Q: Where are the world's most advanced structural sensing systems being implemented, and what are these systems like? D.J. Williams, Jackson, Mississippi

Lynch: Dear D.J.,
Advance structural monitoring systems are being implemented throughout the world. Many bridges in the United States, Japan, China, Hong Kong, Korea, and Europe have sophisticated monitoring systems that record their response to loading. Many of these monitoring systems are one of a kind, uniquely designed for the specific bridge being monitoring. For example, in the United States many landmark bridges such as the Vincent Thomas Bridge (Los Angles) and Golden Gate Bridge (San Francisco) are implemented with monitoring systems designed to record the bridge response to earthquake loads.

This data leads to better understanding of bridge behavior during seismic loading and improved design practices. Many of the long-span bridges in Hong Kong have extensive monitoring systems installed with hundreds of sensors. These systems are intended to monitor the behavior of the bridge during typhoon events, which commonly occur in Asia during the summer months. Excessive bridge motion due to a typhoon is important in deciding when to close the bridges to traffic.

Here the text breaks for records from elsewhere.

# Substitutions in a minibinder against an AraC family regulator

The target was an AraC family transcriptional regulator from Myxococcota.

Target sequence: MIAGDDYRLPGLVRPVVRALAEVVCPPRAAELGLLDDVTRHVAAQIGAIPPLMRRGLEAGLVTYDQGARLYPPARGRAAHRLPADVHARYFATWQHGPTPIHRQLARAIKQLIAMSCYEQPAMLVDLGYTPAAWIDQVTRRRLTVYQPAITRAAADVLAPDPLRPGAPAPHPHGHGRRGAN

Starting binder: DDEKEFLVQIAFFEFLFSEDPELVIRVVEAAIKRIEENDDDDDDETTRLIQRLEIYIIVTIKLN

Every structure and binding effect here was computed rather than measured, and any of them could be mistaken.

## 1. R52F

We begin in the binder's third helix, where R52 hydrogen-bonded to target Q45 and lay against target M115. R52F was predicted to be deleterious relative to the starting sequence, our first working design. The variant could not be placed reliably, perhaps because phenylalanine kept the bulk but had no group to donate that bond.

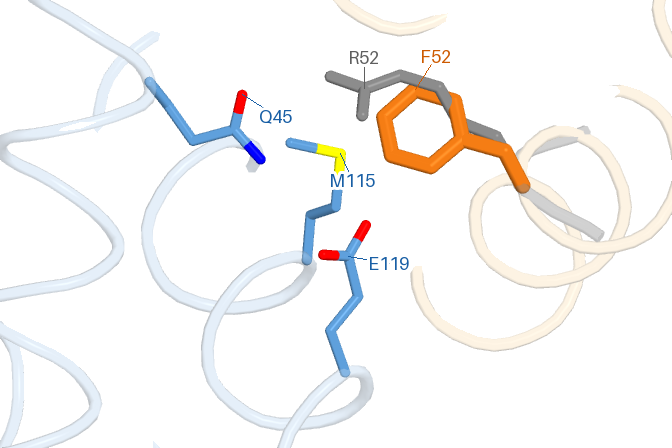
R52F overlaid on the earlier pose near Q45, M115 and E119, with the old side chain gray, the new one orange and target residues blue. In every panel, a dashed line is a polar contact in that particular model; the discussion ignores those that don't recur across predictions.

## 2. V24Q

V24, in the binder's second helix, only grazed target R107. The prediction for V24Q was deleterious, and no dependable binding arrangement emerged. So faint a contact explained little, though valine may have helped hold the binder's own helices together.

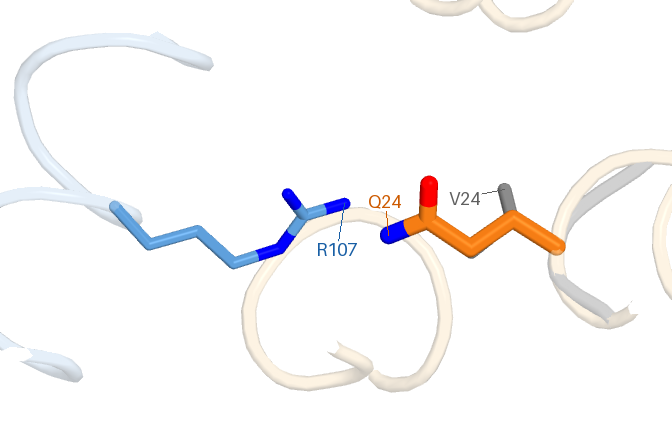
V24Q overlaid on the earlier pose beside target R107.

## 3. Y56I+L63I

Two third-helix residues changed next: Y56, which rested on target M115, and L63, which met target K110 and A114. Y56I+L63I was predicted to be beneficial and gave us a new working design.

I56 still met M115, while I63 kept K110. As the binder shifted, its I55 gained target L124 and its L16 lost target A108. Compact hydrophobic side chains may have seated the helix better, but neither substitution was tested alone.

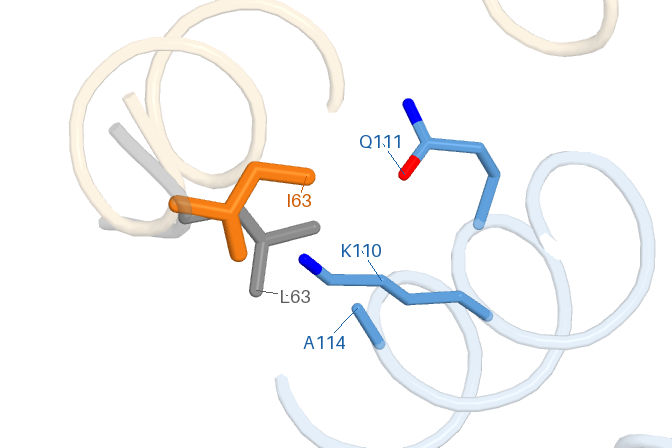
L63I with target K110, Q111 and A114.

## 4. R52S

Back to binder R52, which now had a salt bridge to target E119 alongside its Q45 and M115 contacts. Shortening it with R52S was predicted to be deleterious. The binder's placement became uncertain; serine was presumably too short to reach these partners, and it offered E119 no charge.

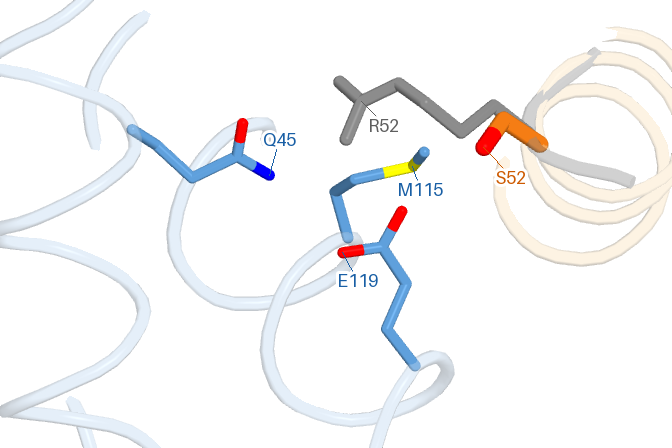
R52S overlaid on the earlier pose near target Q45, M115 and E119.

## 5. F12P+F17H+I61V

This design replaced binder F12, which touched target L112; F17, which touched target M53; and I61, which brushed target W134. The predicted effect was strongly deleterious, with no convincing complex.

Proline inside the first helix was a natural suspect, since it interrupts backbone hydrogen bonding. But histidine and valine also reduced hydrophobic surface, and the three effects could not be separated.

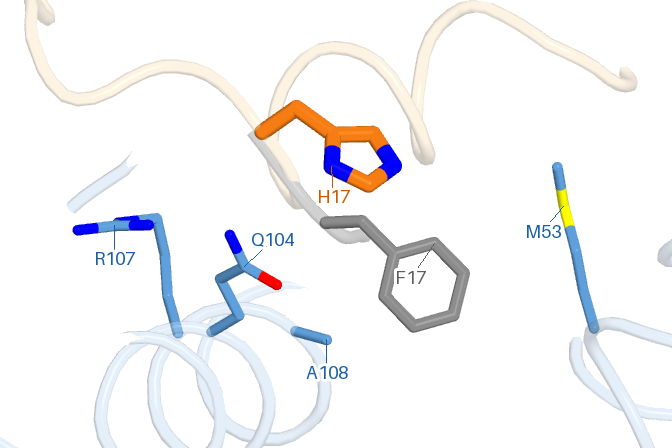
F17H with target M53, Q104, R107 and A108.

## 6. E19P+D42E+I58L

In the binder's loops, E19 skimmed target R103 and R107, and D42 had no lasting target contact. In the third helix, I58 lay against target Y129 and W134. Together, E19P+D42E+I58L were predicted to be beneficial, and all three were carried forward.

Q: I've heard that if a lot of people walk with their footsteps in sync across a bridge, they can cause the bridge to collapse. Is this true? Could a marching band or soldiers really exert that much damage upon a structure? Ryan Simmons, Chicago, Illinois

Lynch: Dear Ryan,
This common public belief is actually rooted in a historic bridge failure that occurred in France in the mid-1800s. Reportedly, the Angers suspension bridge failed when hundreds of troops were marching in step across the bridge. Today it is impossible to know if the Angers Bridge had a design or construction flaw leaving it vulnerable to failure, but it does appears that the troops contributed to the disaster. When troops march in cadence, they are essentially impacting the bridge at a fixed rate, or frequency. Every structure has a "natural" frequency; if the loading frequency (whether from troops or other sources) matches the natural frequency of the structure, a phenomenon known as resonance can occur. The Tacoma Narrows Bridge is widely cited as a modern day example of resonance-induced collapse. In this case, the frequency of the wind matched the natural frequency of the bridge deck resulting in higher than normal response amplitudes and subsequent failure.

In more recent times, the Millennium Bridge spanning the River Thames in London suffered from pedestrian induced resonance. On opening day, thousands of pedestrians crossed the Millennium Bridge, resulting in a noticeable sideways oscillation. The instinctual reaction of the pedestrians was to compensate for the humanly perceptible motion by walking in step. Pedestrians walking in step further amplified the sideway oscillation, a classic example of pedestrian-induced resonance. The bridge was closed after three days of service to be retrofitted with a tuned mass damper, a device that limits structural motion in the face of resonance.

In modern day bridge design, resonance is accounted for in the design process. Therefore, if troops were to cross a modern U.S. bridge in step at a frequency equal to the natural frequency of the structure, higher bridge amplitudes would be encountered consistent with physics. However, such responses would likely remain within the safe operational envelope of the bridge, resulting in no damage to the structure or cause for concern.